Task material

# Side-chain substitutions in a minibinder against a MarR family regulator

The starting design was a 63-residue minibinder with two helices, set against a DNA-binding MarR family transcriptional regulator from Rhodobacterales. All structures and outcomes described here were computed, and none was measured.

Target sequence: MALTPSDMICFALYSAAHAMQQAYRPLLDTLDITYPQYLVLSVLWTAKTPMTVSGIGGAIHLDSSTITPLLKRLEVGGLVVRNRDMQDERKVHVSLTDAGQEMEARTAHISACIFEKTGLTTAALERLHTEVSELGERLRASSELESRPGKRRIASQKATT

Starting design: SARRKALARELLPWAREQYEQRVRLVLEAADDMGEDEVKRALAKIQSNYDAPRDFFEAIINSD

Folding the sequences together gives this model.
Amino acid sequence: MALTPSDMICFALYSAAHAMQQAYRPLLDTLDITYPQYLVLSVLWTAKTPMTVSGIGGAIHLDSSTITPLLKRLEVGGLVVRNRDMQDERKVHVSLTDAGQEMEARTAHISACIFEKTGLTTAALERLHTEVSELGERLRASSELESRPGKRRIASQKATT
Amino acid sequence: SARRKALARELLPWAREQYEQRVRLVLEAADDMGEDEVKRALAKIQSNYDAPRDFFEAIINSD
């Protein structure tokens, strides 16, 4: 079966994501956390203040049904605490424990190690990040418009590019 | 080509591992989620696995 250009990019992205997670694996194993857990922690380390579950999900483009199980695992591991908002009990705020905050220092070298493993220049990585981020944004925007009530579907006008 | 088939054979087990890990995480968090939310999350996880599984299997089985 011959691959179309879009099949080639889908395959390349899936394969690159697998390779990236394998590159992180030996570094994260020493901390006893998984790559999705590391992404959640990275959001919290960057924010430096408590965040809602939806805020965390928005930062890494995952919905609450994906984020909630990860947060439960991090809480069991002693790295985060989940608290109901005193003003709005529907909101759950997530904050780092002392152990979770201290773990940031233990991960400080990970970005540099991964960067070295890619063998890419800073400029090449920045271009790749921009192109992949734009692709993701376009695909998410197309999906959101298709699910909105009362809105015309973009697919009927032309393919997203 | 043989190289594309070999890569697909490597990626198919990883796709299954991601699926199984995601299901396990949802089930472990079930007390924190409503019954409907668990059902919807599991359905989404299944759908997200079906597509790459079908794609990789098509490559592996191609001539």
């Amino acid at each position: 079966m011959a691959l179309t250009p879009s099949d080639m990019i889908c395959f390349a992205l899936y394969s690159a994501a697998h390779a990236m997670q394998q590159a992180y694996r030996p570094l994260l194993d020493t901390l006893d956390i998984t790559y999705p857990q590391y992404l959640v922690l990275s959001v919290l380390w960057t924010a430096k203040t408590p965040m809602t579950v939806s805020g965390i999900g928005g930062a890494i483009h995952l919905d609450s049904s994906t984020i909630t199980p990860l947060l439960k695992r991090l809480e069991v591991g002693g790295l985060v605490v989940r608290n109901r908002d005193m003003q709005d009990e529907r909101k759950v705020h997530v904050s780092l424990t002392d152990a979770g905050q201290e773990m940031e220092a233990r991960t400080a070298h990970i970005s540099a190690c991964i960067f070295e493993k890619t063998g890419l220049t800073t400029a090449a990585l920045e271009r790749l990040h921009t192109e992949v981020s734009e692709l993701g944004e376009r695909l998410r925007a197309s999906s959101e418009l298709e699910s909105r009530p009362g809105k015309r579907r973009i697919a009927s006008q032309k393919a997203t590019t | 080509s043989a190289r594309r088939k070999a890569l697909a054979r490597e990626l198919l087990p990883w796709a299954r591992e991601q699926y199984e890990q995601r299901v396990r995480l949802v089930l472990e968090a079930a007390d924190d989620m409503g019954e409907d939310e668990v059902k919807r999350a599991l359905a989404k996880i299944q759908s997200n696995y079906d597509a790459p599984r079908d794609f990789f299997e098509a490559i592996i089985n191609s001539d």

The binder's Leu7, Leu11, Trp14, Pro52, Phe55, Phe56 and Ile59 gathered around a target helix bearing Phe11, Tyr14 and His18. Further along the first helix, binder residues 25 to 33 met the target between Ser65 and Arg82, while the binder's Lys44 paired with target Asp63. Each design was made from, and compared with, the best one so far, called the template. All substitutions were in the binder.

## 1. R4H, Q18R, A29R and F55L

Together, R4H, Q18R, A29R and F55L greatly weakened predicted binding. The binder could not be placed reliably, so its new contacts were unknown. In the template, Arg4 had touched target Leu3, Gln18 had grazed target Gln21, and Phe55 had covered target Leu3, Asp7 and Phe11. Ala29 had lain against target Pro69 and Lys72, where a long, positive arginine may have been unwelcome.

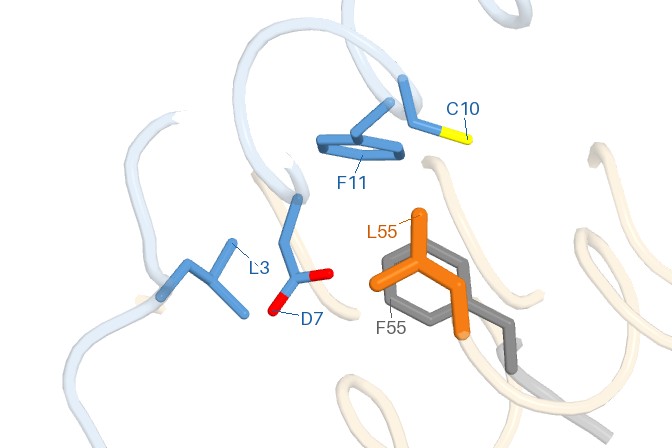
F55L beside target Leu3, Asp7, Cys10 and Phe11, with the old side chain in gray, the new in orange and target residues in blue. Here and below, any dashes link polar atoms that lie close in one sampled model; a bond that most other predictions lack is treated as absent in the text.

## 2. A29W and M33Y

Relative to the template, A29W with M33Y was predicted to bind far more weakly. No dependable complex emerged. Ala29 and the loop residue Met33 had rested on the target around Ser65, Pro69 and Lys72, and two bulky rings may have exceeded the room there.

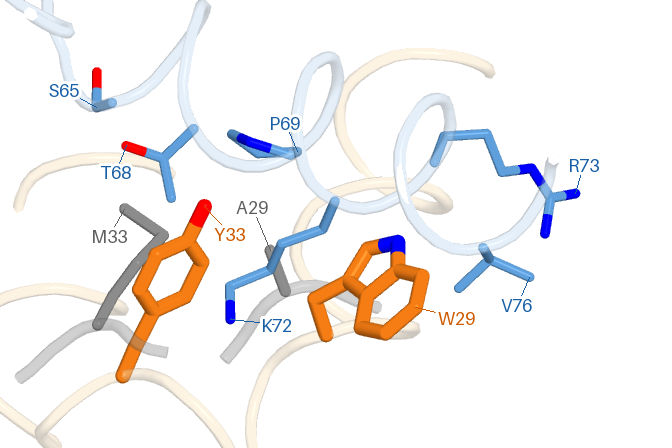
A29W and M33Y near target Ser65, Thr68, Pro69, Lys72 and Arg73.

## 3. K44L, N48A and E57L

Activity
Aside from the pictures, copy all of the entries exactly.

Solution for this problem
# Side-chain substitutions in a minibinder against a MarR family regulator

The starting design was a 63-residue minibinder with two helices, set against a DNA-binding MarR family transcriptional regulator from Rhodobacterales. All structures and outcomes described here were computed, and none was measured.

Target sequence: MALTPSDMICFALYSAAHAMQQAYRPLLDTLDITYPQYLVLSVLWTAKTPMTVSGIGGAIHLDSSTITPLLKRLEVGGLVVRNRDMQDERKVHVSLTDAGQEMEARTAHISACIFEKTGLTTAALERLHTEVSELGERLRASSELESRPGKRRIASQKATT

Starting design: SARRKALARELLPWAREQYEQRVRLVLEAADDMGEDEVKRALAKIQSNYDAPRDFFEAIINSD

Folding the sequences together gives this model.
Amino acid sequence: MALTPSDMICFALYSAAHAMQQAYRPLLDTLDITYPQYLVLSVLWTAKTPMTVSGIGGAIHLDSSTITPLLKRLEVGGLVVRNRDMQDERKVHVSLTDAGQEMEARTAHISACIFEKTGLTTAALERLHTEVSELGERLRASSELESRPGKRRIASQKATT
Amino acid sequence: SARRKALARELLPWAREQYEQRVRLVLEAADDMGEDEVKRALAKIQSNYDAPRDFFEAIINSD
């Protein structure tokens, strides 16, 4: 079966994501956390203040049904605490424990190690990040418009590019 | 080509591992989620696995 250009990019992205997670694996194993857990922690380390579950999900483009199980695992591991908002009990705020905050220092070298493993220049990585981020944004925007009530579907006008 | 088939054979087990890990995480968090939310999350996880599984299997089985 011959691959179309879009099949080639889908395959390349899936394969690159697998390779990236394998590159992180030996570094994260020493901390006893998984790559999705590391992404959640990275959001919290960057924010430096408590965040809602939806805020965390928005930062890494995952919905609450994906984020909630990860947060439960991090809480069991002693790295985060989940608290109901005193003003709005529907909101759950997530904050780092002392152990979770201290773990940031233990991960400080990970970005540099991964960067070295890619063998890419800073400029090449920045271009790749921009192109992949734009692709993701376009695909998410197309999906959101298709699910909105009362809105015309973009697919009927032309393919997203 | 043989190289594309070999890569697909490597990626198919990883796709299954991601699926199984995601299901396990949802089930472990079930007390924190409503019954409907668990059902919807599991359905989404299944759908997200079906597509790459079908794609990789098509490559592996191609001539």
């Amino acid at each position: 079966m011959a691959l179309t250009p879009s099949d080639m990019i889908c395959f390349a992205l899936y394969s690159a994501a697998h390779a990236m997670q394998q590159a992180y694996r030996p570094l994260l194993d020493t901390l006893d956390i998984t790559y999705p857990q590391y992404l959640v922690l990275s959001v919290l380390w960057t924010a430096k203040t408590p965040m809602t579950v939806s805020g965390i999900g928005g930062a890494i483009h995952l919905d609450s049904s994906t984020i909630t199980p990860l947060l439960k695992r991090l809480e069991v591991g002693g790295l985060v605490v989940r608290n109901r908002d005193m003003q709005d009990e529907r909101k759950v705020h997530v904050s780092l424990t002392d152990a979770g905050q201290e773990m940031e220092a233990r991960t400080a070298h990970i970005s540099a190690c991964i960067f070295e493993k890619t063998g890419l220049t800073t400029a090449a990585l920045e271009r790749l990040h921009t192109e992949v981020s734009e692709l993701g944004e376009r695909l998410r925007a197309s999906s959101e418009l298709e699910s909105r009530p009362g809105k015309r579907r973009i697919a009927s006008q032309k393919a997203t590019t | 080509s043989a190289r594309r088939k070999a890569l697909a054979r490597e990626l198919l087990p990883w796709a299954r591992e991601q699926y199984e890990q995601r299901v396990r995480l949802v089930l472990e968090a079930a007390d924190d989620m409503g019954e409907d939310e668990v059902k919807r999350a599991l359905a989404k996880i299944q759908s997200n696995y079906d597509a790459p599984r079908d794609f990789f299997e098509a490559i592996i089985n191609s001539d």

The binder's Leu7, Leu11, Trp14, Pro52, Phe55, Phe56 and Ile59 gathered around a target helix bearing Phe11, Tyr14 and His18. Further along the first helix, binder residues 25 to 33 met the target between Ser65 and Arg82, while the binder's Lys44 paired with target Asp63. Each design was made from, and compared with, the best one so far, called the template. All substitutions were in the binder.

## 1. R4H, Q18R, A29R and F55L

Together, R4H, Q18R, A29R and F55L greatly weakened predicted binding. The binder could not be placed reliably, so its new contacts were unknown. In the template, Arg4 had touched target Leu3, Gln18 had grazed target Gln21, and Phe55 had covered target Leu3, Asp7 and Phe11. Ala29 had lain against target Pro69 and Lys72, where a long, positive arginine may have been unwelcome.

F55L beside target Leu3, Asp7, Cys10 and Phe11, with the old side chain in gray, the new in orange and target residues in blue. Here and below, any dashes link polar atoms that lie close in one sampled model; a bond that most other predictions lack is treated as absent in the text.

## 2. A29W and M33Y

Relative to the template, A29W with M33Y was predicted to bind far more weakly. No dependable complex emerged. Ala29 and the loop residue Met33 had rested on the target around Ser65, Pro69 and Lys72, and two bulky rings may have exceeded the room there.

A29W and M33Y near target Ser65, Thr68, Pro69, Lys72 and Arg73.

## 3. K44L, N48A and E57L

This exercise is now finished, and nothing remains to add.